What you have to do
Look below for the line with "I23L with A43L" and the line with "E47M and Y50H with"; repeat exactly those two lines and all lines between them, but no pictures.
════════════════
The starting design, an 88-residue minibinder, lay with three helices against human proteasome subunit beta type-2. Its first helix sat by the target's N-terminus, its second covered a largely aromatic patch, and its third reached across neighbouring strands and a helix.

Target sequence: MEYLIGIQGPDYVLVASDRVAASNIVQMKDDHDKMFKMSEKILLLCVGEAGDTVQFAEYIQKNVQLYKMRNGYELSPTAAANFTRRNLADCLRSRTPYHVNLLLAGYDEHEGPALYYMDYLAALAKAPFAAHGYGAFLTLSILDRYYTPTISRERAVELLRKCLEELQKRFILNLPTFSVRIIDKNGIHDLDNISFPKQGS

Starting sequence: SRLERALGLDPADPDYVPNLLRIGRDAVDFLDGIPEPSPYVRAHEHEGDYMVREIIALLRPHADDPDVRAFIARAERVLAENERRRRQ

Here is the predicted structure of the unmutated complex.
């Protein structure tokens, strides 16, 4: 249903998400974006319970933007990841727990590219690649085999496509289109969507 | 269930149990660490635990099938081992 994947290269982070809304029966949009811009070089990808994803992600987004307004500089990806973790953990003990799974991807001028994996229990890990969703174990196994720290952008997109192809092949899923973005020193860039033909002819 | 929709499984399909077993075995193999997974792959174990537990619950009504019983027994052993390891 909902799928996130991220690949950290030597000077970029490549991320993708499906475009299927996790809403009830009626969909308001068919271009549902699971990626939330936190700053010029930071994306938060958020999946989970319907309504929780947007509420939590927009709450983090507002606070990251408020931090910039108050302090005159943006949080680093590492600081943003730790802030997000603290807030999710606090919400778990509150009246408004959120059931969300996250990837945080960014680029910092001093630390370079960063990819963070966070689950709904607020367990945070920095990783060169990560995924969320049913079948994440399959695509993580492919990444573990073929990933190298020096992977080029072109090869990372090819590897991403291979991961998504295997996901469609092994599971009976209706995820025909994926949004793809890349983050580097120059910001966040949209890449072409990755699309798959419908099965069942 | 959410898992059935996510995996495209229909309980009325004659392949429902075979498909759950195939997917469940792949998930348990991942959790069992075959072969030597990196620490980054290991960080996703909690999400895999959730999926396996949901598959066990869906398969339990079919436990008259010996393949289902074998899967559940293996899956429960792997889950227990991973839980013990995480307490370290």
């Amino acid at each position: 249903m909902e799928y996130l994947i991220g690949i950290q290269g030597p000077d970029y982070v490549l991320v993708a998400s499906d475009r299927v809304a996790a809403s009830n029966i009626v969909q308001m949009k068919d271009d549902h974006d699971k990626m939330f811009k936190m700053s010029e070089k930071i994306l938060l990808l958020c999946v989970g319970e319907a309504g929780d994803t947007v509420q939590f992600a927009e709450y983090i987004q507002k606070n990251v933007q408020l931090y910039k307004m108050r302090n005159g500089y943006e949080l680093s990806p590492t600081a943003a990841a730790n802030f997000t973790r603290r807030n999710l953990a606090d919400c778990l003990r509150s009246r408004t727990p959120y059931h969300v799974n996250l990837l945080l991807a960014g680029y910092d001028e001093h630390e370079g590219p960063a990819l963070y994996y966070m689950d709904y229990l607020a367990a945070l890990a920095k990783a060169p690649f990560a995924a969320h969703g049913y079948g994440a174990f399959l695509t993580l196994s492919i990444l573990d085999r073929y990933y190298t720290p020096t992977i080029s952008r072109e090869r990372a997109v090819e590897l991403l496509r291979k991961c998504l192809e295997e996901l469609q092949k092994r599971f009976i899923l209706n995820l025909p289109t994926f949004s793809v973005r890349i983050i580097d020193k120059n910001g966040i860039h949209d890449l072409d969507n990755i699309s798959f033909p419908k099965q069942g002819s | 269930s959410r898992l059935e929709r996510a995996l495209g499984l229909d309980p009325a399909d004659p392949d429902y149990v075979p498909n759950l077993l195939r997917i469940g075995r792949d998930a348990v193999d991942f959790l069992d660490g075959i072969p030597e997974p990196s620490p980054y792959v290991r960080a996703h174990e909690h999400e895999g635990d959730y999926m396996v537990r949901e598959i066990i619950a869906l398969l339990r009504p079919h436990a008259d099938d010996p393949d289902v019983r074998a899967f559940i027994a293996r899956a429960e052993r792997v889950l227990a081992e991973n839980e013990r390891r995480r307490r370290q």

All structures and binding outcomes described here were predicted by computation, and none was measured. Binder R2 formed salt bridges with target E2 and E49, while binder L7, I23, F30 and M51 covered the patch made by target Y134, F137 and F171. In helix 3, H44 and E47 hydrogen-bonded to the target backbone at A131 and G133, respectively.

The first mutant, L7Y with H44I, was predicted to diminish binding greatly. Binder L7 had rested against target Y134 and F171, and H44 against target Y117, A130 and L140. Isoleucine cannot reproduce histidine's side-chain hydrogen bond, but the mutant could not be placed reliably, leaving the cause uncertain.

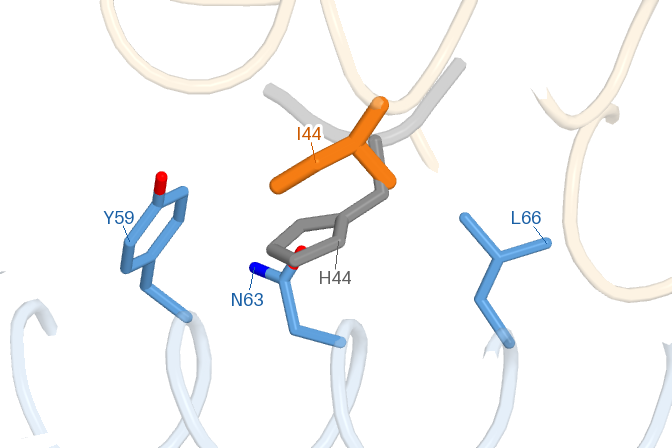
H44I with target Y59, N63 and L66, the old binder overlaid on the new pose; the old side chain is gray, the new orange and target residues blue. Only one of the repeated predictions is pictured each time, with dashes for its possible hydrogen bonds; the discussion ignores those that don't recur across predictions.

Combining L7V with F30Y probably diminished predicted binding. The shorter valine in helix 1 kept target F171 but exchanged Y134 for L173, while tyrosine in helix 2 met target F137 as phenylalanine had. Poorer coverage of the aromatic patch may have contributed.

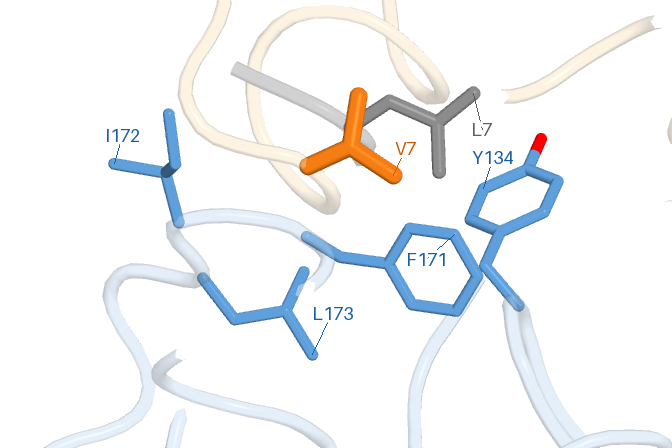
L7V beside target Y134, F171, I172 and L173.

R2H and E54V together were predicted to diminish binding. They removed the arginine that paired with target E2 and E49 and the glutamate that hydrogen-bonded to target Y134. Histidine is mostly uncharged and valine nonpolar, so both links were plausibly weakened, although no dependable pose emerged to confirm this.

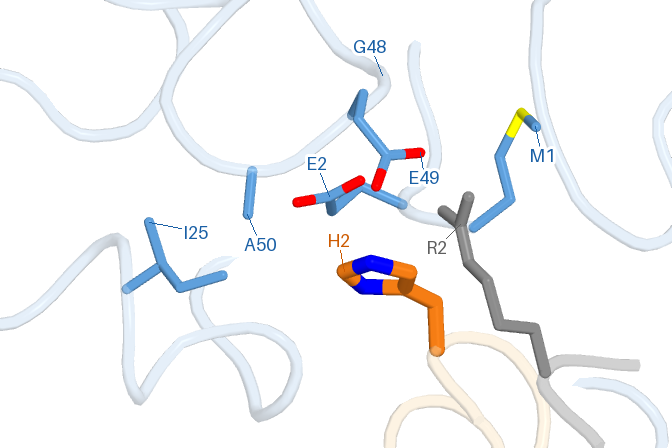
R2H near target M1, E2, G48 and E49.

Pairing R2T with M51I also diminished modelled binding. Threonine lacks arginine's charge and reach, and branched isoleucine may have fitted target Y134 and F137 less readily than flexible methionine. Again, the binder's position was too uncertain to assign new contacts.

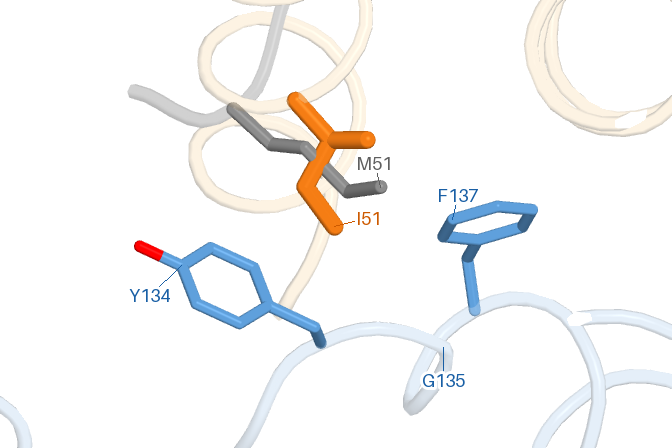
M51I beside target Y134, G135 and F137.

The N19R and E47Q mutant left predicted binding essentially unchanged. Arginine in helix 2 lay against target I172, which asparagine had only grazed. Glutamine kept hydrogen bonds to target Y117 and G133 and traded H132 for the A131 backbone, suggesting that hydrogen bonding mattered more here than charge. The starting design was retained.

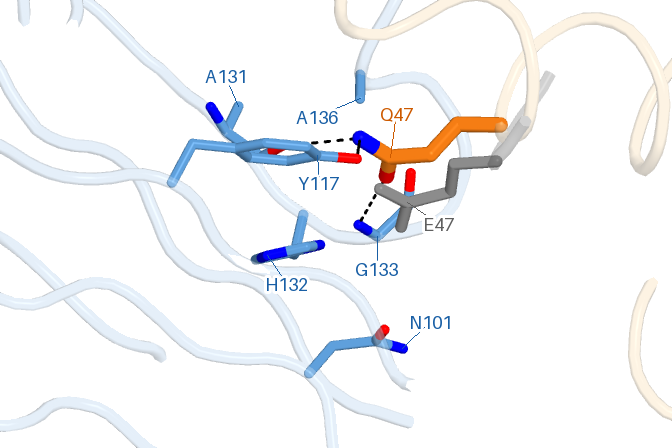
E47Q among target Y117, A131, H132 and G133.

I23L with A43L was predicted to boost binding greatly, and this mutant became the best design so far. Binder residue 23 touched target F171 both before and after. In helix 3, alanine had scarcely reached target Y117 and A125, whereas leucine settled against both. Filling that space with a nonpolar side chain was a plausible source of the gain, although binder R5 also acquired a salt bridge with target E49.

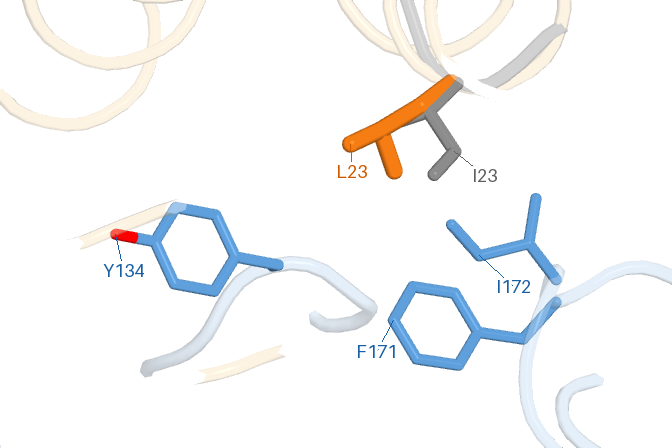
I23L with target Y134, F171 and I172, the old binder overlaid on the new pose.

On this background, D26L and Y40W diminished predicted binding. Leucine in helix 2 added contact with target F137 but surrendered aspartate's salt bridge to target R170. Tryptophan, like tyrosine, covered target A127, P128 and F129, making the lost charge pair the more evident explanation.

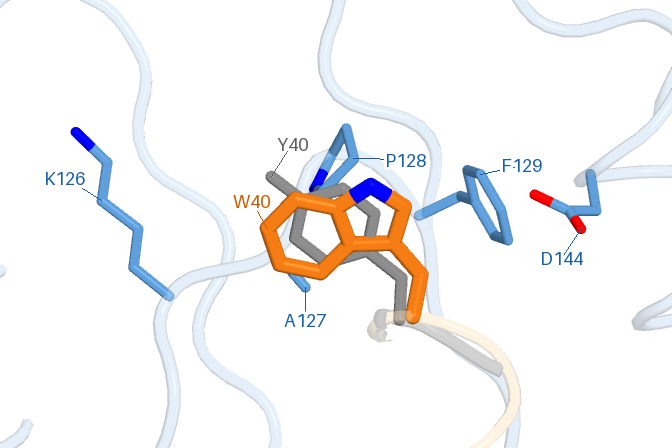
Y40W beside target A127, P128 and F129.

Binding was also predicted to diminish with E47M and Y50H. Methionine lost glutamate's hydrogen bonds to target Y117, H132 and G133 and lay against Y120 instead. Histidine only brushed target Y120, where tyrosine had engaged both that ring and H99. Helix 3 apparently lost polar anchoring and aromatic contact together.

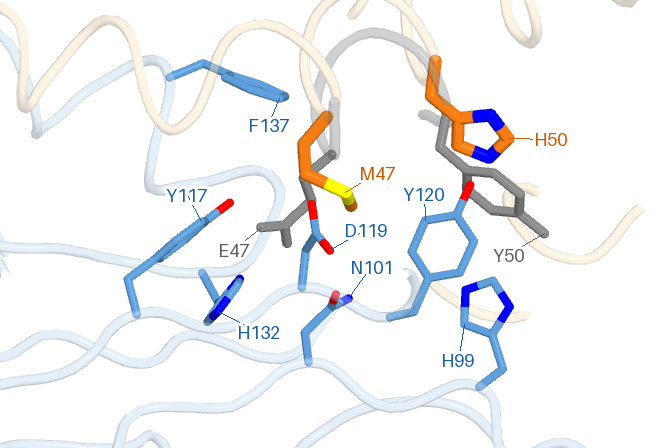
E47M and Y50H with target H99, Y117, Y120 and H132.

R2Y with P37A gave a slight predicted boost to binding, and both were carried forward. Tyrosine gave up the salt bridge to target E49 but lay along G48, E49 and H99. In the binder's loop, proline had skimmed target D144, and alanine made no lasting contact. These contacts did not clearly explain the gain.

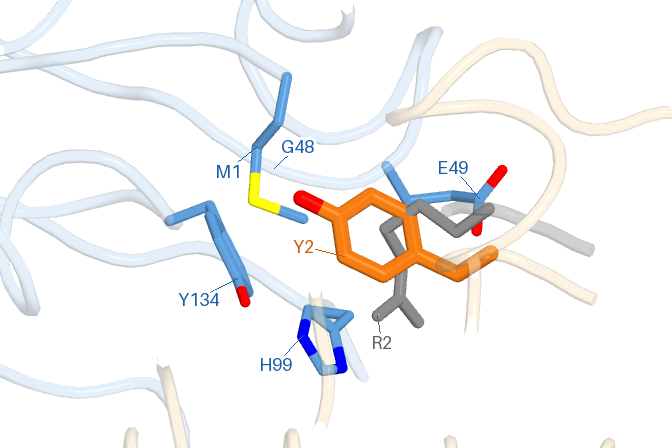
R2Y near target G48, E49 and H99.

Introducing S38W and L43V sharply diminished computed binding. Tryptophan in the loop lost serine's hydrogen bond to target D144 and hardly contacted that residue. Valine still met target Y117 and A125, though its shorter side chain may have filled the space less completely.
════════════════
Result of this exercise
I23L with A43L was predicted to boost binding greatly, and this mutant became the best design so far. Binder residue 23 touched target F171 both before and after. In helix 3, alanine had scarcely reached target Y117 and A125, whereas leucine settled against both. Filling that space with a nonpolar side chain was a plausible source of the gain, although binder R5 also acquired a salt bridge with target E49.

I23L with target Y134, F171 and I172, the old binder overlaid on the new pose.

On this background, D26L and Y40W diminished predicted binding. Leucine in helix 2 added contact with target F137 but surrendered aspartate's salt bridge to target R170. Tryptophan, like tyrosine, covered target A127, P128 and F129, making the lost charge pair the more evident explanation.

Y40W beside target A127, P128 and F129.

Binding was also predicted to diminish with E47M and Y50H. Methionine lost glutamate's hydrogen bonds to target Y117, H132 and G133 and lay against Y120 instead. Histidine only brushed target Y120, where tyrosine had engaged both that ring and H99. Helix 3 apparently lost polar anchoring and aromatic contact together.

E47M and Y50H with target H99, Y117, Y120 and H132.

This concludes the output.